社会保険労務士福留事務所(Tome塾主宰者) 


  
国民年金、社会保険事務所が勝手に免除手続き
 
 
5月23日付けの読売新聞によると、東京、大阪、長崎各社会保険事務局が、収入が基準を下回っているため国民年金保険料の納付が免除されたり猶予されたりする人について、本人からの申請のないまま免除や猶予の手続きを取っていたという。約4万3000人以上にもなるらしい。
 このうち大阪では昨秋以降、免除に該当すると思われる低所得者6万3277人に保険料の免除申請書を郵送した。「申請しない場合は連絡を」などと記した案内文を同封したが、連絡のなかった3万7406人に関しては、「免除の意思を確認できた」と解釈して手続きを行ったという。
 無断での手続きについては、担当幹部も了承しており、「未納率を下げ、将来の年金受給者を増やすためだった」と釈明しているという。 
 いっときに比べて、保険料を納付せずに放置していくとさまざまなデメリットがあること、免除が認められば保険料を納付したと見なされること(ただし、老齢基礎年金だけは減額される)、10年以内に追納すれば完全に穴埋めできることなどが、かなり理解されるようになってきた。
 一方では、前回書いたように、滞納者に対しては厳正な処分も辞さない方針でもある。
 しかし、今回問題の発覚した社保事務局の態度はどういうことなのだろうか? 
 釈明を聞いた範囲では、親切心からではなく、単なる未納率低下のノルマ達成のためらしい。
 一瞬、「申請しない場合は連絡を」というのは、「申請する場合は申請書を送り返すように」の書き間違いではないか思ったが、これでは意図的にそうしたとしか思えない。
 何よりも心配なのは、これではますます社保事務所や事務局が信用を失ってしまう。年金相談にいっても手続きをしにいっても、被保険者や受給者のために仕事をやってくれているのか、自分たち組織の論理だけで動いているのか、疑いがもたれてしまう。
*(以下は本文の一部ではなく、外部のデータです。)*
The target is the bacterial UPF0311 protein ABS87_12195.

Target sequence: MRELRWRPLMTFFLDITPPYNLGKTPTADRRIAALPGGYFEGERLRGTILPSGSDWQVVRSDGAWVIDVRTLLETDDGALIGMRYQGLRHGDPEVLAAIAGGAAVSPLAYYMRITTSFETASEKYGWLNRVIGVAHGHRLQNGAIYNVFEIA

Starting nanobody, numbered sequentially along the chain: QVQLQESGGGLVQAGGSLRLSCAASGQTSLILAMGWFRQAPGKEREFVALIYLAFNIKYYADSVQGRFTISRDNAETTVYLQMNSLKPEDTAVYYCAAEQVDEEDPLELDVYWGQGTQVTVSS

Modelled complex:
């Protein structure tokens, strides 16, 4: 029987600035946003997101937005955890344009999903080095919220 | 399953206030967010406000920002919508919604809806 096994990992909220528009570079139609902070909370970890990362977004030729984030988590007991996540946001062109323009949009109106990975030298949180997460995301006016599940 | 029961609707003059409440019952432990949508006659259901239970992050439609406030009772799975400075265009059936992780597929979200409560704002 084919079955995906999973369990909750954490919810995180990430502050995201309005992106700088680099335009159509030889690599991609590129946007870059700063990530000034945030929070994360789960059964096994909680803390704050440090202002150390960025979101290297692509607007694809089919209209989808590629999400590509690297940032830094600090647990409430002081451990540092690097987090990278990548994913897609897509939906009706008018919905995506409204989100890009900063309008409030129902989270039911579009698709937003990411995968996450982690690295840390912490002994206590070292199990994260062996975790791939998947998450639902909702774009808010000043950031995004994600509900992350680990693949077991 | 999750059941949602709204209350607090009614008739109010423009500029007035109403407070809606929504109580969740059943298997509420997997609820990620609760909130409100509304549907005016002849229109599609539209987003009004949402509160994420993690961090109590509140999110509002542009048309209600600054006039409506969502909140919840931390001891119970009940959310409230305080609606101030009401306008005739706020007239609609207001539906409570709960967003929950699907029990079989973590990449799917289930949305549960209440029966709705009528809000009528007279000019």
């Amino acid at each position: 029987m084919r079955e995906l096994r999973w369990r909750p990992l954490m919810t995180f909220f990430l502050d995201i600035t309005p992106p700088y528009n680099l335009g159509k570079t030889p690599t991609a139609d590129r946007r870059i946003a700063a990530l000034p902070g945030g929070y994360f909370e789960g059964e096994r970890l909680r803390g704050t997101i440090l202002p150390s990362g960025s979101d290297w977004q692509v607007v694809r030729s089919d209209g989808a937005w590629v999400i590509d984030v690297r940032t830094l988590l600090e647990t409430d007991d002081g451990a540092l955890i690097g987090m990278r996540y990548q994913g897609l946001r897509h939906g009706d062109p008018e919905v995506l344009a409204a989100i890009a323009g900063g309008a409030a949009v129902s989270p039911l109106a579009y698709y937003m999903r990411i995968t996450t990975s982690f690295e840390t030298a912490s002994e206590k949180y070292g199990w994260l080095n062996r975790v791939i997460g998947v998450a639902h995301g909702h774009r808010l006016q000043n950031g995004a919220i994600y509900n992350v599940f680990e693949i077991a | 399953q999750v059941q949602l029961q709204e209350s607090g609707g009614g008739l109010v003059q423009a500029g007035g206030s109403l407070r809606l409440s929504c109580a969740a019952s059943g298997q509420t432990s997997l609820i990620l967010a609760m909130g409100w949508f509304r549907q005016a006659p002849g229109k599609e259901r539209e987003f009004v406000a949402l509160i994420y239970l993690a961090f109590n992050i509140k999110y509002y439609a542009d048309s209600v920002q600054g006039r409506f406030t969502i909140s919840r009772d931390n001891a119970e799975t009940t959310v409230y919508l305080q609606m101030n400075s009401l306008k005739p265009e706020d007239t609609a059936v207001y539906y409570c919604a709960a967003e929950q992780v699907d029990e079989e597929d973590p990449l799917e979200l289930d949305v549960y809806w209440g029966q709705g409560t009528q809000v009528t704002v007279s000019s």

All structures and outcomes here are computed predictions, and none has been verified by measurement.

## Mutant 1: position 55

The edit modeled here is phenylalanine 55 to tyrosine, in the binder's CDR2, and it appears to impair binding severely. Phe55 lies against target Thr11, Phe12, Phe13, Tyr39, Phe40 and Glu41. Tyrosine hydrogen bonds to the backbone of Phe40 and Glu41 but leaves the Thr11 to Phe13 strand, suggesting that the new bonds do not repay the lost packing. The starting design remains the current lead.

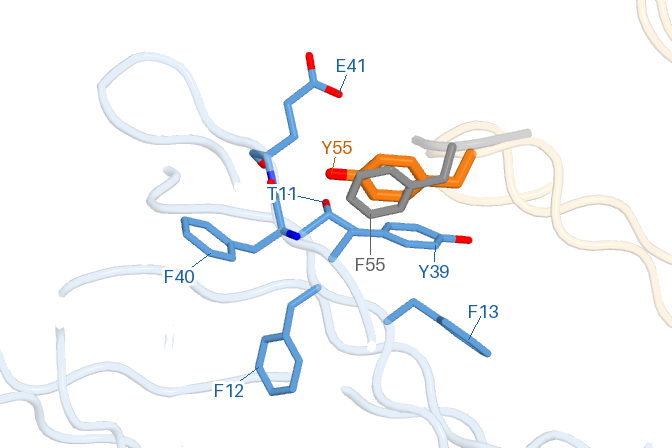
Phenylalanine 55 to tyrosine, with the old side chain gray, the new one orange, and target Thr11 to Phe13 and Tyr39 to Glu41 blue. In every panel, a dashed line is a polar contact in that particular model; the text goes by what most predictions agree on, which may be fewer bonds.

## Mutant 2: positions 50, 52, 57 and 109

 社労士の立場からいえば、社保に協力することはやぶさかでないが、もっとしっかりやってもらいたいと思う。
 また、特に1号被保険者や退職後の人にとっては、社労士という存在はあまりにも遠すぎる。
 もっと身近にいて相談にのってくれる社労士のあり方について、個人レベルでも社労士会、連合会レベルでも研究してみるいい機会を与えてくれた。
 そうは思うが、果たして自分で何ができるか。何からはじめるべきか、はたと迷う。